Ovarian Cancer Diagnosis and Treatment: A doctor will carry out a vaginal examination and check for any visible abnormalities in the uterus or ovaries. They will also check the patient’s medical history and family history.
Ovarian Cancer Diagnosis and Treatment:
After a diagnosis of ovarian cancer, the doctor will want to identify its stage and grade.
The stage of a cancer refers to the cancer’s spread while the grade refers to how the cancer cells look under the microscope – if they are similar in appearance to normal cells or if they look malignant.
By identifying the stage and grade of cancer, the doctor will be able to decide on the best treatment.
The stage and grade of ovarian cancer alone cannot predict how it is going to develop.
For Ovarian Cancer Diagnosis and Treatment, the following tests are used to diagnose ovarian cancer:
- Blood test.
- Laparoscopy – a laparoscope (a thin viewing tube with a camera at the end) is inserted into the patient through a small incision in the lower abdomen.
- Colonoscopy – if the patient has had bleeding from the rectum or is constipated, the doctor may order a colonoscopy to examine the large intestine (colon). This test is not always used.
- Abdominal fluid aspiration – this is done if the patient’s abdomen is swollen. A buildup of fluid in the abdomen might indicate that ovarian cancer has spread.
- CT scan.
Treatment for ovarian cancer
Treatment for ovarian cancer consists of surgery, chemotherapy, a combination of surgery with chemotherapy, and, sometimes, radiotherapy.
The kind of treatment depends on many factors, including the type of ovarian cancer, its stage, and grade, as well as the general health of the patient.
A surgical removal of the cancer is done in the vast majority of ovarian cancer cases and is often the first treatment the patient will undergo.
Unless the ovarian cancer is very low grade, the patient will require an extensive operation that includes the removal of both ovaries, the fallopian tubes, the uterus, nearby lymph nodes, and the omentum (a fold of fatty tissue in the abdomen).
This operation sometimes referred to as a total hysterectomy and bilateral salpingo-oophorectomy will mean that the woman will begin her menopause immediately.
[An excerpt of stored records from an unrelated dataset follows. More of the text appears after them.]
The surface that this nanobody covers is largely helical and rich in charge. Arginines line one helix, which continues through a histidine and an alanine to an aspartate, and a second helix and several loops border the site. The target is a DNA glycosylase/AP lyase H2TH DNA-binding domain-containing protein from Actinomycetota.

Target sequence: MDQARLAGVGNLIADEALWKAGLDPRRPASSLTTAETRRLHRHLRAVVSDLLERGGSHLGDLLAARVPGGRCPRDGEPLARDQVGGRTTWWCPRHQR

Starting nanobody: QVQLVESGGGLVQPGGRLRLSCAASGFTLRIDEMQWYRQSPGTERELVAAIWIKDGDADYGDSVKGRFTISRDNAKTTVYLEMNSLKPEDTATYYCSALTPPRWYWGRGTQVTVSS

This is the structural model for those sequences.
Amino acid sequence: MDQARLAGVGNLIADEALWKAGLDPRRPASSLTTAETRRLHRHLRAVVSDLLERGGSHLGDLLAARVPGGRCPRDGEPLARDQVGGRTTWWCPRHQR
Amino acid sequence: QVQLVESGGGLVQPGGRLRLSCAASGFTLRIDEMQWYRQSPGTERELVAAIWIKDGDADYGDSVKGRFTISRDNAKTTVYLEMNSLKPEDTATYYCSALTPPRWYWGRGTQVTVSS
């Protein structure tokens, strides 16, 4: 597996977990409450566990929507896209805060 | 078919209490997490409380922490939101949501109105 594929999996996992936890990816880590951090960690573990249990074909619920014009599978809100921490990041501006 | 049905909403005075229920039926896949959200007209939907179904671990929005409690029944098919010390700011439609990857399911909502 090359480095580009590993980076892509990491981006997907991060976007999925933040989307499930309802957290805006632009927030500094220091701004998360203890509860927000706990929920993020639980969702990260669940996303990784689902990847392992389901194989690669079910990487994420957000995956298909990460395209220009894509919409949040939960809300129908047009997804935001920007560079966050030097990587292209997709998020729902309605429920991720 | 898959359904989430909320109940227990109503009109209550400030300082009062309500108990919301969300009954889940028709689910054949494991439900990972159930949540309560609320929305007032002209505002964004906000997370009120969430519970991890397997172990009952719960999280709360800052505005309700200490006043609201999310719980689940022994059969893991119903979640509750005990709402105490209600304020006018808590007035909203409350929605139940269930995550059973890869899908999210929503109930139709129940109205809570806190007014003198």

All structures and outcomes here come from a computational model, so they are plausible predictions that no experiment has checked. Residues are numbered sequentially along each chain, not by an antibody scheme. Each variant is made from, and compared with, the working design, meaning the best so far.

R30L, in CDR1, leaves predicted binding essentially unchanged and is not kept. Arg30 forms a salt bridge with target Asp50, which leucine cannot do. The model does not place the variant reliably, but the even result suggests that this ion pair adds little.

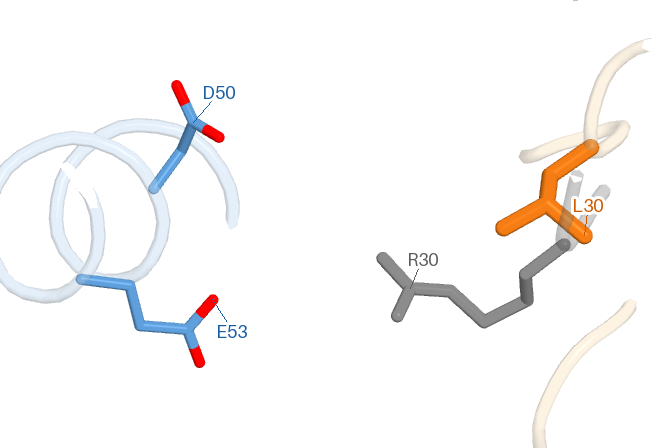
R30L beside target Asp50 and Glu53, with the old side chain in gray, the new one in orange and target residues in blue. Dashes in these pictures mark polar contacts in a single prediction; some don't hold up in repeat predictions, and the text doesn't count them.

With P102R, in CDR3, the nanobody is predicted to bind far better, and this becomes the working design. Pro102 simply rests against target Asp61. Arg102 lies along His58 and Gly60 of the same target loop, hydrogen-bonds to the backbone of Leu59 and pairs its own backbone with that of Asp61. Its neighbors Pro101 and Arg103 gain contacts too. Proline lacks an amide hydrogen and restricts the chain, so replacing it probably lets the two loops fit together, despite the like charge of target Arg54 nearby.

If the cancer is confined to just one of the ovaries, the surgeon may just remove the affected ovary and the adjoining fallopian tube. The woman will have a chance of being able to conceive. If both ovaries are removed, it will not be possible to conceive.
This type of surgery requires a stay in hospital of 3-7 days, plus a recovery period of at least 4-6 weeks when the patient gets home.
Chemotherapy is the use of chemicals (medication) to destroy cancer cells. Cytotoxic medication (drugs that are poisonous to cells) prevents cancer cells from dividing and growing. Chemotherapy for ovarian cancer, as well as most other cancers, is used to target cancer cells that surgery cannot or did not remove.
Treatment usually involves 3-6 chemotherapy sessions (called cycles) which will be given 3-4 weeks apart, giving the body time to recover. If cancer returns or begins to grow back again, chemotherapy may be given again to shrink it.
Newer medications are being developed that target specific pathways (or necessary functions) in cancer cells directly. These medications include bevacizumab (Avastin) and olaparib (Lynparza). Their advantage over traditional chemotherapy is that they limit damage to normal cells, therefore reducing common side effects.
Hormone therapy may be added to the treatment plan in order to prevent estrogen from reaching the cancer cells. Cutting off its supply of estrogen slows cancer cell’s growth.
Monitoring response to chemotherapy
Tests will be carried out to determine how well the chemotherapy is working. This will include blood tests and imaging scans to see if the tumors have shrunk. Sometimes the surgeon may want to have another look inside.
If all tests are clear of cancer, it is referred to as “in remission” – the cancer is under control.
If cancer is still present after chemotherapy treatment, doctors will switch to other treatments.
Side effects of chemotherapy
Chemotherapy targets rapidly dividing cells. Unfortunately, healthy rapidly dividing cells, such as red and white blood cells, and hair follicles may also be affected.
The severity and type of side effects depend on the kind of medication, a number of treatments, and some aspects of the patient and their general health. Side effects can include:
- Nausea, vomiting
- Hair loss
- Loss of appetite
- Mouth sores
- Infections because the white blood cell count is low (leucopenia)
In the vast majority of cases, the damaged healthy cells repair themselves rapidly after treatment is over and the side-effects soon disappear.
Radiation is less often used in ovarian cancer treatment – it is not generally considered effective. It may be used if there are small traces of cancer in the reproductive system, or to treat the symptoms of advanced cancer.